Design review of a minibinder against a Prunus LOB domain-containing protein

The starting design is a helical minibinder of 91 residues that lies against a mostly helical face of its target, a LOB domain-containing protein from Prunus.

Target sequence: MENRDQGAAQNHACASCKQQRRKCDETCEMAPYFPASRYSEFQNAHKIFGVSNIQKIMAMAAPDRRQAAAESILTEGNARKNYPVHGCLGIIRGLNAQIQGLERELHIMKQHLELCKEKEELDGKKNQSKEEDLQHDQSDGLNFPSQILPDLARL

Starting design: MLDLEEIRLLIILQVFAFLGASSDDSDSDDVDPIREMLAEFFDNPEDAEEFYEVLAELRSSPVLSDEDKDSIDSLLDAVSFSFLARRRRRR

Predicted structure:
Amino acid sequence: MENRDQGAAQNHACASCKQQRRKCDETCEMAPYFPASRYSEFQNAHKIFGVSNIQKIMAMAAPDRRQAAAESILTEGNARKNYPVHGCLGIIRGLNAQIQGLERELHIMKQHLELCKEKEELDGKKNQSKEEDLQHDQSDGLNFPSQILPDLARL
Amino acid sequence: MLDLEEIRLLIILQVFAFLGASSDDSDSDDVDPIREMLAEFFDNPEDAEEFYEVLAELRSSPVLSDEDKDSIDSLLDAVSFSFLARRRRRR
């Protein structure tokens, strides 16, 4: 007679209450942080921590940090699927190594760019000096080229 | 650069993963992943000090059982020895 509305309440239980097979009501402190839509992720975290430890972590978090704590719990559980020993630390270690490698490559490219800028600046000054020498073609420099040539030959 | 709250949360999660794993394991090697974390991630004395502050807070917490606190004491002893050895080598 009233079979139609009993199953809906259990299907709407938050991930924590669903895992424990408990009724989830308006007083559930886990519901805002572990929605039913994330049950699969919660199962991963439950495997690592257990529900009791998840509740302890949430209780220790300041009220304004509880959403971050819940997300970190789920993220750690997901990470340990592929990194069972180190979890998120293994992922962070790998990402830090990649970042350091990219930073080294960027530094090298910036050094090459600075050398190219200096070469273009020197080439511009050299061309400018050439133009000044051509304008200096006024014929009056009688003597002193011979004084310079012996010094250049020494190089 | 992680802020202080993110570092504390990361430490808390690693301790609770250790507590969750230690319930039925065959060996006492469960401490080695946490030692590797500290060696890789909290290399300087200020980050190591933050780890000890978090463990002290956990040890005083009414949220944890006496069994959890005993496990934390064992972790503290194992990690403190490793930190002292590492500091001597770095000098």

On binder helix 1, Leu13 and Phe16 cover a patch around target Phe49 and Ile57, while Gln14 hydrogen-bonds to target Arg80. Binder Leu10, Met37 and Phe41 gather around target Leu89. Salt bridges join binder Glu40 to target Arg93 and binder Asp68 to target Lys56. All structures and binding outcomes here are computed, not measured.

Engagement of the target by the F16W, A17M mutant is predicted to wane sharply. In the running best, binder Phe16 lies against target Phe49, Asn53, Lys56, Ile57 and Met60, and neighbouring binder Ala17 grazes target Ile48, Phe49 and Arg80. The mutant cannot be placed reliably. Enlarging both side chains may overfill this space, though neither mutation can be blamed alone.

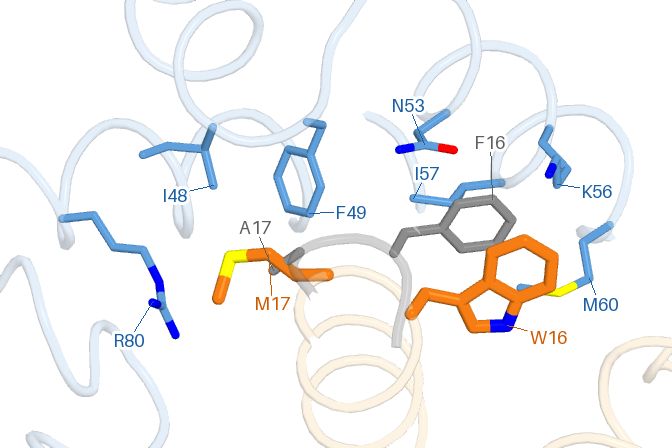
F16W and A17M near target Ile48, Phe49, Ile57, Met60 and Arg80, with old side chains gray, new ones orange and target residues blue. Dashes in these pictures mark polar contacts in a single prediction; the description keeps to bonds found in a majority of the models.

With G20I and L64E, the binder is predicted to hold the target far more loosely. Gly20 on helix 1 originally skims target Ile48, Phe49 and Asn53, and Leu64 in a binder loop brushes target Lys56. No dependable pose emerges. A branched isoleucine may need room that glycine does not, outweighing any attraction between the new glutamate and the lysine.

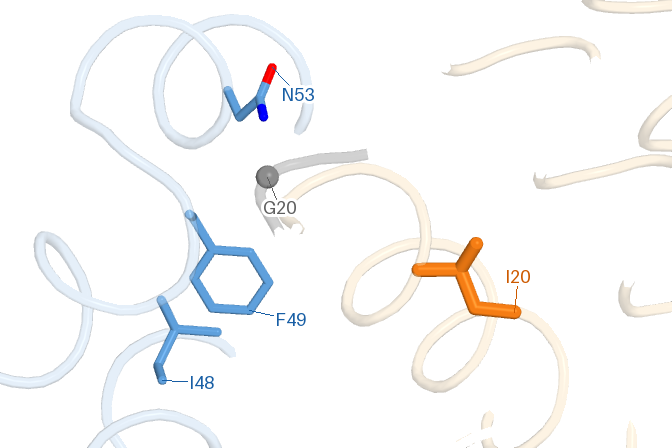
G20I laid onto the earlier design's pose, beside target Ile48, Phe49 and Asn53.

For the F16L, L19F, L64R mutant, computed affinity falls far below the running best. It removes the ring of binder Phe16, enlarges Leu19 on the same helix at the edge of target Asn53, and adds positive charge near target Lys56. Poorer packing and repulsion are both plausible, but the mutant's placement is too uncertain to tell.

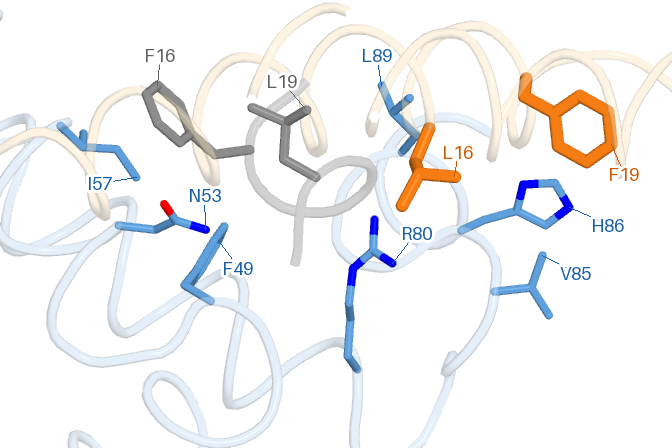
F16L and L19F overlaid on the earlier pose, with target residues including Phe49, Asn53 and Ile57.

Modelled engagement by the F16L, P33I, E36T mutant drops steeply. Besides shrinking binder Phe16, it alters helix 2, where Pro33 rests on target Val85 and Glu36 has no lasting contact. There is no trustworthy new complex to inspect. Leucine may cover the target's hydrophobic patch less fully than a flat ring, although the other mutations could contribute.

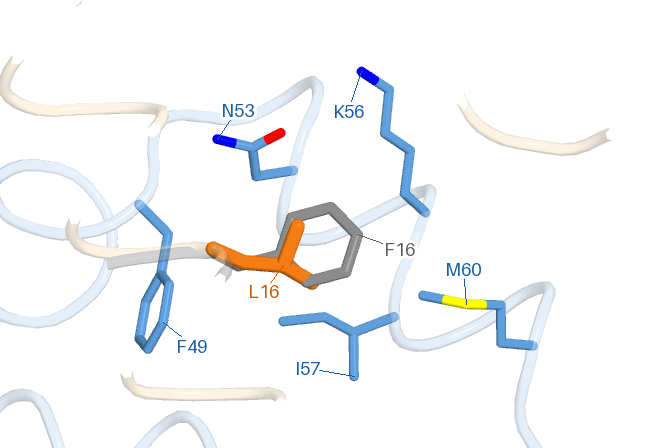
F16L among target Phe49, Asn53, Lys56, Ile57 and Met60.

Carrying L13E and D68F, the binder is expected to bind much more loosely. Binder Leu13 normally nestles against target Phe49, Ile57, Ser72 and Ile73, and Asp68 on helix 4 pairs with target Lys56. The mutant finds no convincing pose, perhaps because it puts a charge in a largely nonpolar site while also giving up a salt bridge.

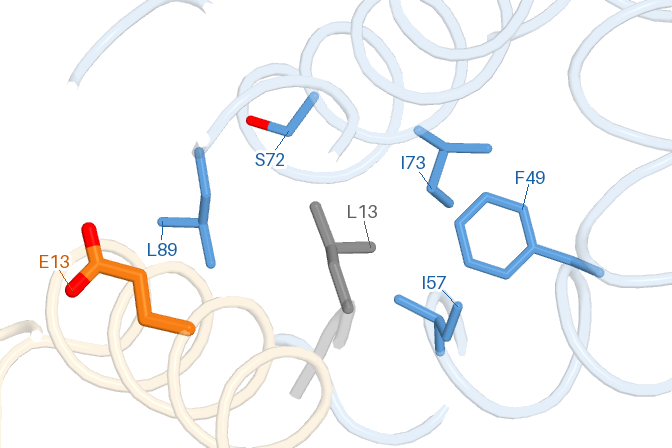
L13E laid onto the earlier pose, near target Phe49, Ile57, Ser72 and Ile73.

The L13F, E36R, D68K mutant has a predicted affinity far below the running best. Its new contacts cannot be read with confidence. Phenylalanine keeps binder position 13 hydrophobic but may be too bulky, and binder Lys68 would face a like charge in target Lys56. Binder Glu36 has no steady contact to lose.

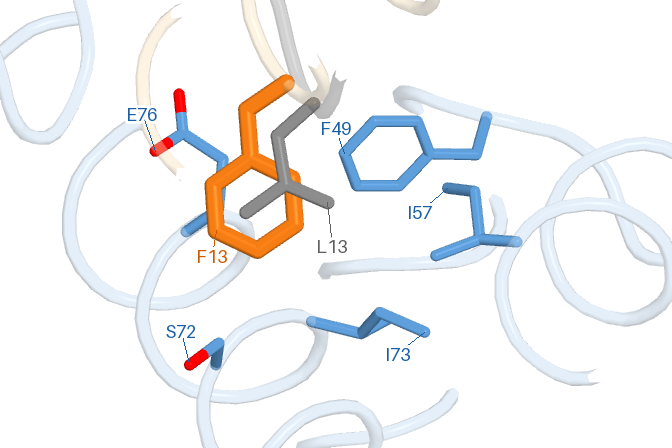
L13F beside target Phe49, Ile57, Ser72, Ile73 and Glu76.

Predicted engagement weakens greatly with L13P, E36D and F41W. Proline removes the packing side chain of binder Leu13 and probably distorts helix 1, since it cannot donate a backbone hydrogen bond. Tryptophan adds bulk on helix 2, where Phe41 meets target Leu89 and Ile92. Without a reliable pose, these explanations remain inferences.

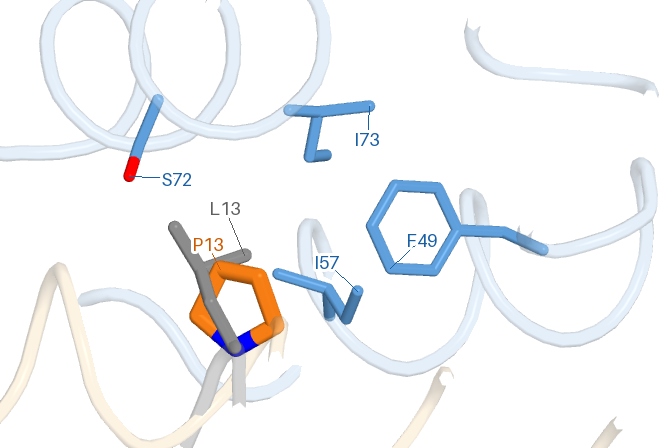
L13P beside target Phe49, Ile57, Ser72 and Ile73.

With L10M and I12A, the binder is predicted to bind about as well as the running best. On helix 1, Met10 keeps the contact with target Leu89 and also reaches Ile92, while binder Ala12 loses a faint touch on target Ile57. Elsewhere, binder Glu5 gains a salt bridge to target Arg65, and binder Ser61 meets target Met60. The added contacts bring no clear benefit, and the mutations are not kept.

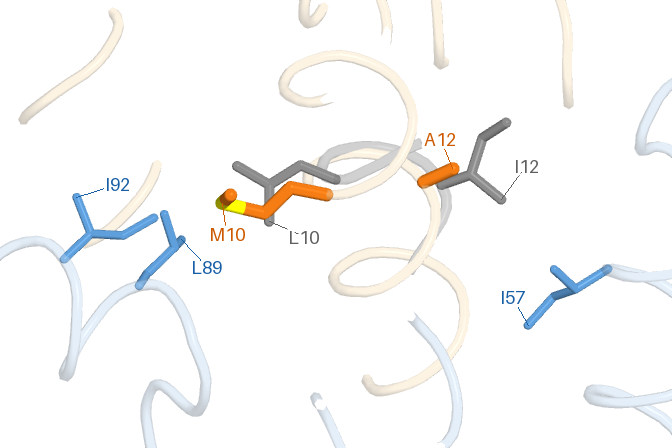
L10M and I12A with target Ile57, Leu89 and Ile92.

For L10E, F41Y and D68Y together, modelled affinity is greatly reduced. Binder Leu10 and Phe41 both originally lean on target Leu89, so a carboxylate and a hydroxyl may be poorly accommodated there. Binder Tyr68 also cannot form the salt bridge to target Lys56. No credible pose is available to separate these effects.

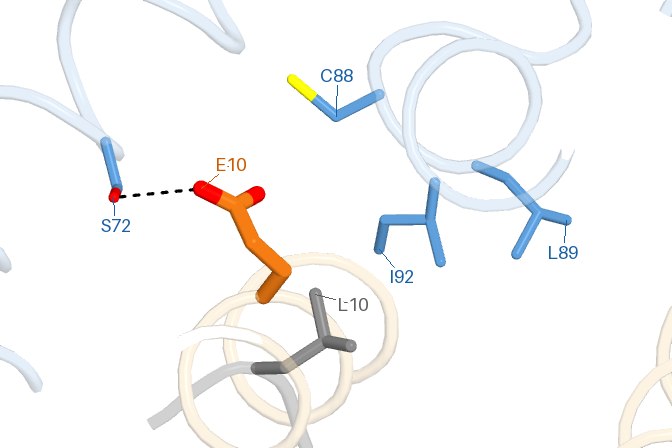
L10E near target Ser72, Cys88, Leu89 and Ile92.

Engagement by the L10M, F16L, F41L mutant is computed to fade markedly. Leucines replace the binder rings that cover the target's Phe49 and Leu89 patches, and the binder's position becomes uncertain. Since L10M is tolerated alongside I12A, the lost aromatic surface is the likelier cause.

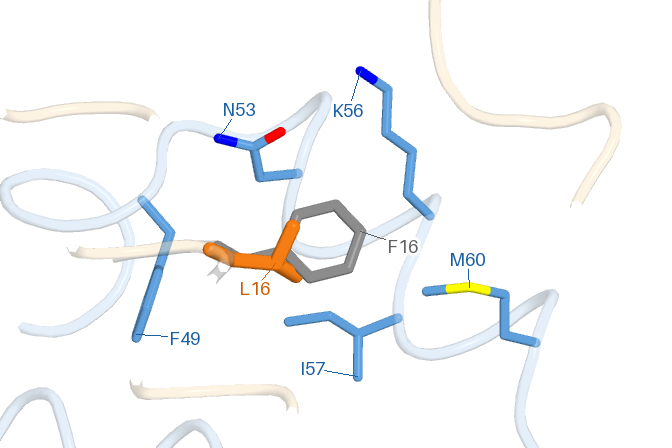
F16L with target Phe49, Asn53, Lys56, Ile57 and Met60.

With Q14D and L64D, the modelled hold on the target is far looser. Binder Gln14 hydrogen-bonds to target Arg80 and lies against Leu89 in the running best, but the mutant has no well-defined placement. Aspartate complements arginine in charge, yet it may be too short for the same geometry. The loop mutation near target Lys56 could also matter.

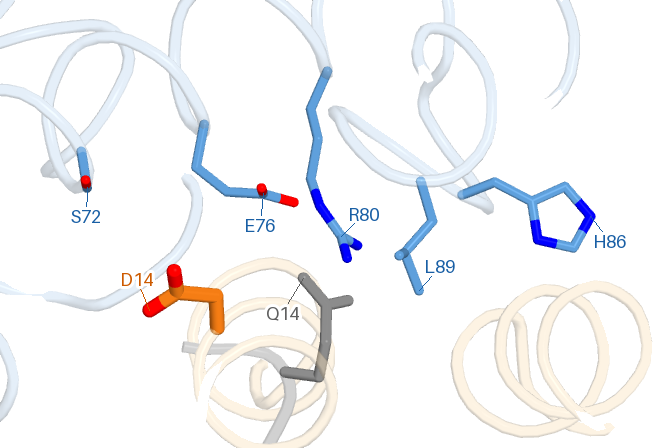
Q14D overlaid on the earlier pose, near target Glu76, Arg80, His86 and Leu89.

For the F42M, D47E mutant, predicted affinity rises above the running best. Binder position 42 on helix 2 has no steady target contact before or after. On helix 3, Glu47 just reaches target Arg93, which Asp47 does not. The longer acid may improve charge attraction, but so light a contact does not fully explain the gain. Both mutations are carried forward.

+ + + + + + +

GOAL OF THE EXERCISE: Take the line with "Predicted engagement weakens" and each line after it through the end of the material above, and reproduce them exactly, both ends included, without pictures.

SOLUTION FOR THIS PROBLEM:
Predicted engagement weakens greatly with L13P, E36D and F41W. Proline removes the packing side chain of binder Leu13 and probably distorts helix 1, since it cannot donate a backbone hydrogen bond. Tryptophan adds bulk on helix 2, where Phe41 meets target Leu89 and Ile92. Without a reliable pose, these explanations remain inferences.

L13P beside target Phe49, Ile57, Ser72 and Ile73.

With L10M and I12A, the binder is predicted to bind about as well as the running best. On helix 1, Met10 keeps the contact with target Leu89 and also reaches Ile92, while binder Ala12 loses a faint touch on target Ile57. Elsewhere, binder Glu5 gains a salt bridge to target Arg65, and binder Ser61 meets target Met60. The added contacts bring no clear benefit, and the mutations are not kept.

L10M and I12A with target Ile57, Leu89 and Ile92.

For L10E, F41Y and D68Y together, modelled affinity is greatly reduced. Binder Leu10 and Phe41 both originally lean on target Leu89, so a carboxylate and a hydroxyl may be poorly accommodated there. Binder Tyr68 also cannot form the salt bridge to target Lys56. No credible pose is available to separate these effects.

L10E near target Ser72, Cys88, Leu89 and Ile92.

Engagement by the L10M, F16L, F41L mutant is computed to fade markedly. Leucines replace the binder rings that cover the target's Phe49 and Leu89 patches, and the binder's position becomes uncertain. Since L10M is tolerated alongside I12A, the lost aromatic surface is the likelier cause.

F16L with target Phe49, Asn53, Lys56, Ile57 and Met60.

With Q14D and L64D, the modelled hold on the target is far looser. Binder Gln14 hydrogen-bonds to target Arg80 and lies against Leu89 in the running best, but the mutant has no well-defined placement. Aspartate complements arginine in charge, yet it may be too short for the same geometry. The loop mutation near target Lys56 could also matter.

Q14D overlaid on the earlier pose, near target Glu76, Arg80, His86 and Leu89.

For the F42M, D47E mutant, predicted affinity rises above the running best. Binder position 42 on helix 2 has no steady target contact before or after. On helix 3, Glu47 just reaches target Arg93, which Asp47 does not. The longer acid may improve charge attraction, but so light a contact does not fully explain the gain. Both mutations are carried forward.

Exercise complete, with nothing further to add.